One of these domains is mine. Still no new hate, because this domain
is a spam magnet. It is "niet.com", and "niet" is the dutch
equivalent of "not", sort of. It is often used by the dutch when
filling out web forms that require an e-mail address, and you end up
with addresses like "[email protected]" which means something like
"[email protected]". There are plenty of far more creative, in a not-
safe-for-work kinda way, expressions used in these made-up e-mail
addresses. There are two kinds of email coming in to the niet.com
mailserver: a small handful of confirmation messages ("click here to
confirm that this is indeed a valid email address so we can activate
your account") or far, far, far, far more frequently, email
newsletters by companies that don't believe in double-opt-in.
So now this mail server is swamped with non-delivery reports. As we
all know there is anti-virus out there that knows that this virus
fakes the from line, and still insists in sending a non-delivery to
the from address. Some of them helpfully include the full virus.
This, too, is an old, well-known hate.
What really gets my goat this time around is that some of these mail
servers attempting to deliver these non-delivery reports are so mind-
boggingly stupid that:
1) they use the A record for "niet.com" from DNS to figure out where
to connect to, instead of the MX record.
2) they think the "513 relaying denied" they receive from the machine
pointed to by the A record is a temporary error, and will try again
and again and again. As in, giving me a six digit line count when I
grep for this error in my daily log files.

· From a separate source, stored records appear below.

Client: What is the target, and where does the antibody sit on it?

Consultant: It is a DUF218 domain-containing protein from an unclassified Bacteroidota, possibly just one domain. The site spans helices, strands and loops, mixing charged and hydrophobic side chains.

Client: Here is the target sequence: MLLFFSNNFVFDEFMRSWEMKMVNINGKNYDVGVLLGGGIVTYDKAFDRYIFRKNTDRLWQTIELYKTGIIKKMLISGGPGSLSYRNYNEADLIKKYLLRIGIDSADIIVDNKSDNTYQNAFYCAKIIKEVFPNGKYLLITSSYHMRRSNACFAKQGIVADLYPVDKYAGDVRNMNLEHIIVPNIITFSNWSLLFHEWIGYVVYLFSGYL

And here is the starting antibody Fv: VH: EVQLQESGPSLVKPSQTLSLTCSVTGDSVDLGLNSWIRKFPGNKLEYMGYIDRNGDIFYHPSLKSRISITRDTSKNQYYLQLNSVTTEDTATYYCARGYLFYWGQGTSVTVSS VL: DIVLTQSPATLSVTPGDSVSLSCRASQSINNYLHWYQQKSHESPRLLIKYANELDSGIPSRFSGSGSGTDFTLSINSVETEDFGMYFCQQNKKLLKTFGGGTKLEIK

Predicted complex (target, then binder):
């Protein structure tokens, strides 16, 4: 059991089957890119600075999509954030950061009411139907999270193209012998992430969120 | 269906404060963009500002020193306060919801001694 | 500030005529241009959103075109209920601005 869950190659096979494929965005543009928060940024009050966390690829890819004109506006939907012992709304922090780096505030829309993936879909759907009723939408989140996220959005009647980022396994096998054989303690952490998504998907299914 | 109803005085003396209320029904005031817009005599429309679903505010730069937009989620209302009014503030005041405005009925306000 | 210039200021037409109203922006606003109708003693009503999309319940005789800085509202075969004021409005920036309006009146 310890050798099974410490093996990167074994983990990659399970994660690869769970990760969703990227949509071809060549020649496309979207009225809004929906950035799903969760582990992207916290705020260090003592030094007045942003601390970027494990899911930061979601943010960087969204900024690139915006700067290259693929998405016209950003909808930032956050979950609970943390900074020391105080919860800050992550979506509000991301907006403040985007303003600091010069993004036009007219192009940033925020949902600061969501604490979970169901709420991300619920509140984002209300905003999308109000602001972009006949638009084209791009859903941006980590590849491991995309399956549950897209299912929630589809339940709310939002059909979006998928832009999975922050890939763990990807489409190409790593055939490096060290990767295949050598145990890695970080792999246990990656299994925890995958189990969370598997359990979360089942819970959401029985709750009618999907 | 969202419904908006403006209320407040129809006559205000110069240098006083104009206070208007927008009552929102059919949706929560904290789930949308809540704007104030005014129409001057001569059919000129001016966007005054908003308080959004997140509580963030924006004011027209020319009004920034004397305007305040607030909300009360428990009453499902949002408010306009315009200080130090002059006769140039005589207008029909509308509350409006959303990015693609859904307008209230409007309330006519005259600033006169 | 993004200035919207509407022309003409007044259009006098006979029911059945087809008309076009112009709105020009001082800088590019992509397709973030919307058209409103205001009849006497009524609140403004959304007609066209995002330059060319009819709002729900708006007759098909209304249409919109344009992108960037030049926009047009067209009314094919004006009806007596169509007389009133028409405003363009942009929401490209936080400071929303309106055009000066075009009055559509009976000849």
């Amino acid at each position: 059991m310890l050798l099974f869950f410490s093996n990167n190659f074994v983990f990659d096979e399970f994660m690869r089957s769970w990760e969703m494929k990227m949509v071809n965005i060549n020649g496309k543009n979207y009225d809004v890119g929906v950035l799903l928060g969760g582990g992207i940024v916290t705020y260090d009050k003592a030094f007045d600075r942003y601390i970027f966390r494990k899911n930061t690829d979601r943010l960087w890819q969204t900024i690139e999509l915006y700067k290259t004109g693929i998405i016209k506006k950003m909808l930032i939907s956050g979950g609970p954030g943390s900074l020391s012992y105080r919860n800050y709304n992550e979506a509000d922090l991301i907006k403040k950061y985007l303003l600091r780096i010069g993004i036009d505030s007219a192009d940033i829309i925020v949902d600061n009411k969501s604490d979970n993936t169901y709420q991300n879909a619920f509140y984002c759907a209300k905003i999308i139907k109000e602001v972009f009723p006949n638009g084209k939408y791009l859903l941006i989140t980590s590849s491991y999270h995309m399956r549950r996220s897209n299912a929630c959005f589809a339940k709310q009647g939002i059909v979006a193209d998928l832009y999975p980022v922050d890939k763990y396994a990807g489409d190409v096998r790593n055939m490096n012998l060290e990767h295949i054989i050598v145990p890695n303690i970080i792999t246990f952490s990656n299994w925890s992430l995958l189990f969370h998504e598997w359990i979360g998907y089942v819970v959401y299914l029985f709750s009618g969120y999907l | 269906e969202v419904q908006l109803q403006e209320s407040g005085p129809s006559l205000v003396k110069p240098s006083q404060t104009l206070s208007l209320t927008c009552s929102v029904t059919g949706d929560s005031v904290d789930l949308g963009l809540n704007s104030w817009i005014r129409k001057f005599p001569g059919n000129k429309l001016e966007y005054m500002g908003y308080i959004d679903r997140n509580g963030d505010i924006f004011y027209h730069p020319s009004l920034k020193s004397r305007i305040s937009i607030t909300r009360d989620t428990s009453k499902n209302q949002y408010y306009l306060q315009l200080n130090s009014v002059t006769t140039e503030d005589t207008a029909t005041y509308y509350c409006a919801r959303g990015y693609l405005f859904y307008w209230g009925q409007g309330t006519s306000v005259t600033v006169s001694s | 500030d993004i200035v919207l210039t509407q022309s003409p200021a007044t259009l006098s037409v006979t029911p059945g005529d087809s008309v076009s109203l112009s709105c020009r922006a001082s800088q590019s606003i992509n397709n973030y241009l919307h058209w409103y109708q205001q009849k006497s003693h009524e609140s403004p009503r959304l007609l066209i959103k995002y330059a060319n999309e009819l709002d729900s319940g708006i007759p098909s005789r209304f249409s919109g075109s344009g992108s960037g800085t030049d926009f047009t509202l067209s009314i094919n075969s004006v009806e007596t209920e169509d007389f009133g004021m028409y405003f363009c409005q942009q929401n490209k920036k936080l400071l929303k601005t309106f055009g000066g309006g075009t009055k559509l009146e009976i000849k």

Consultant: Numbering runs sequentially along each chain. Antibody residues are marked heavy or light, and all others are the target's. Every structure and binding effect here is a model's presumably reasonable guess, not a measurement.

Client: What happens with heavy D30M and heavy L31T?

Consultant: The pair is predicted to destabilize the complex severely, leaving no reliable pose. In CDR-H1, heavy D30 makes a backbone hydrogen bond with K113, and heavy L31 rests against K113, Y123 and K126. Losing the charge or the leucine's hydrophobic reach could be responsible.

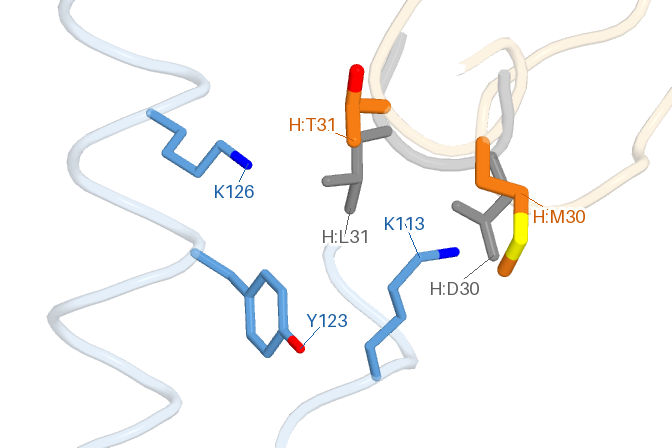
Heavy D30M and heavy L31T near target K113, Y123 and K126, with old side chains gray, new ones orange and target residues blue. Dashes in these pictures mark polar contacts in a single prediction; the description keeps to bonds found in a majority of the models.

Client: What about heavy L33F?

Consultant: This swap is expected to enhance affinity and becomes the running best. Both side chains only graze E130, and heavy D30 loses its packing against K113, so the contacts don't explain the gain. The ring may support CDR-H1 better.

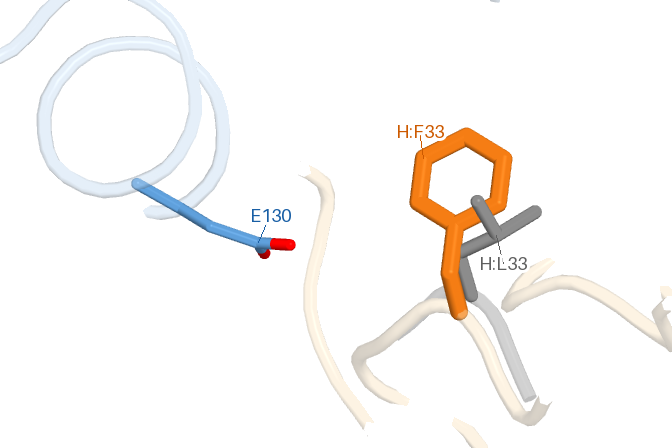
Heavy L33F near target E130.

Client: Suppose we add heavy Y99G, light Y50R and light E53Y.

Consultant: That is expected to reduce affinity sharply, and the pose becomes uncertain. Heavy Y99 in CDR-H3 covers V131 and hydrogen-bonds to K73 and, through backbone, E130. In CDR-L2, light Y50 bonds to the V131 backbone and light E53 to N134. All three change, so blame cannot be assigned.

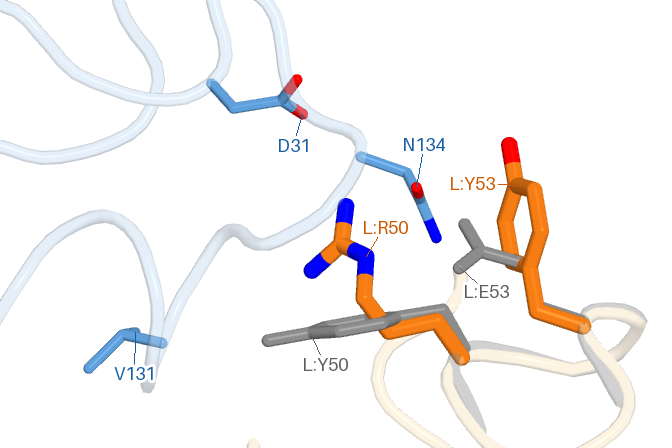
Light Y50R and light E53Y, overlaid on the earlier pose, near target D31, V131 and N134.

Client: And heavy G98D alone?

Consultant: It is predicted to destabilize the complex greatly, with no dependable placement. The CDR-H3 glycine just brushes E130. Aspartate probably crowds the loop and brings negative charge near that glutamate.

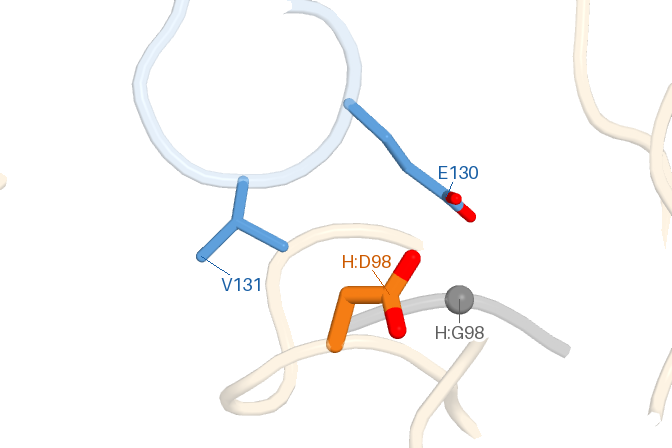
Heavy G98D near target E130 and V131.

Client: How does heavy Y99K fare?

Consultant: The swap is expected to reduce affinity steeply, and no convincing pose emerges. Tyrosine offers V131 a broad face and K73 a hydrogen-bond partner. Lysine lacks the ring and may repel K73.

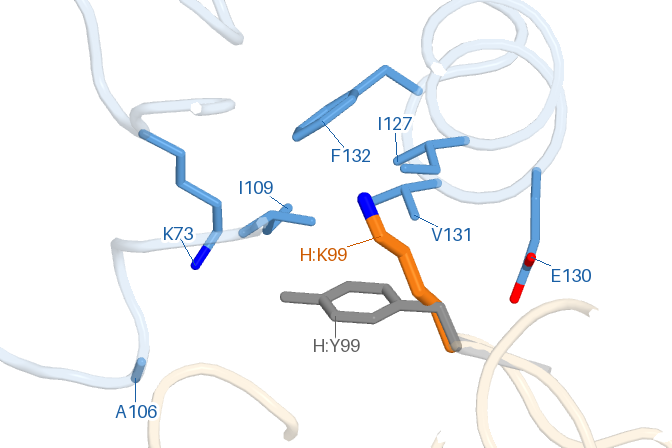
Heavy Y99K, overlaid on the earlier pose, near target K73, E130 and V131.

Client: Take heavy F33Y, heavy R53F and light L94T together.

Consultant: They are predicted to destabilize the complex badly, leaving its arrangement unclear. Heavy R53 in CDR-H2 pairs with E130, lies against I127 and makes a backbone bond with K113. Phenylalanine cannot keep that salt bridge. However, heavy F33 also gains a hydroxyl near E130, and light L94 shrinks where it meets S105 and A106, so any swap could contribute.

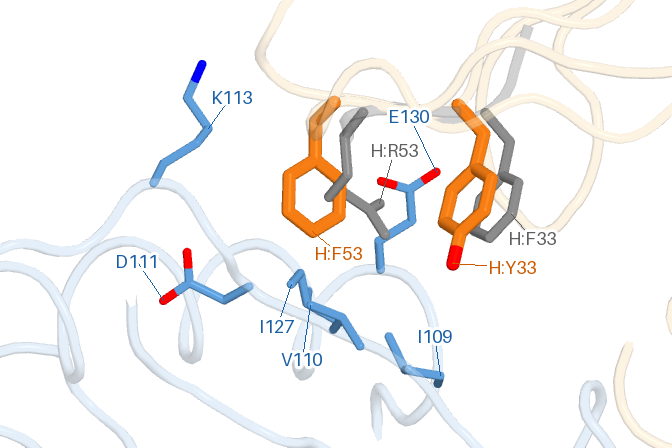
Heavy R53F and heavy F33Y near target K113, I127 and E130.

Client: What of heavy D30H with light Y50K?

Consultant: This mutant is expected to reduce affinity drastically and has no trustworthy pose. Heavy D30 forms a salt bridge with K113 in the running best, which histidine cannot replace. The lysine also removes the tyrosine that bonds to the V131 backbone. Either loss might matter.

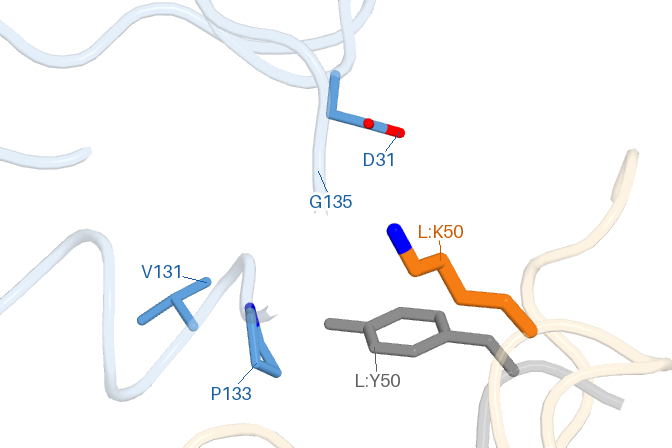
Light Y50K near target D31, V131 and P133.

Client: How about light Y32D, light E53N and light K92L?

As to the idiots who wrote these mail servers, I'd like to get their
attention to the relevant RFC's, preferably by wrapping them around a
steel bar and applying it rectally.
I removed the A record for now, and the delivery attempts have died
down. I'll have to check the logs on the machine that is the MX to
see if these brain-dead mail servers use the MX record as a fall-back
attempt to deliver mail, but it would not surprise me. In the mean
time, the MX machine for the domain is so busy it gives "4xx too
busy" errors every now and then. Luckily it is serving only this
domain, and just accepts and stores everything. I'd hate to think
what it would go through if it also had to ran spamassassin or a
virus check on each incoming message.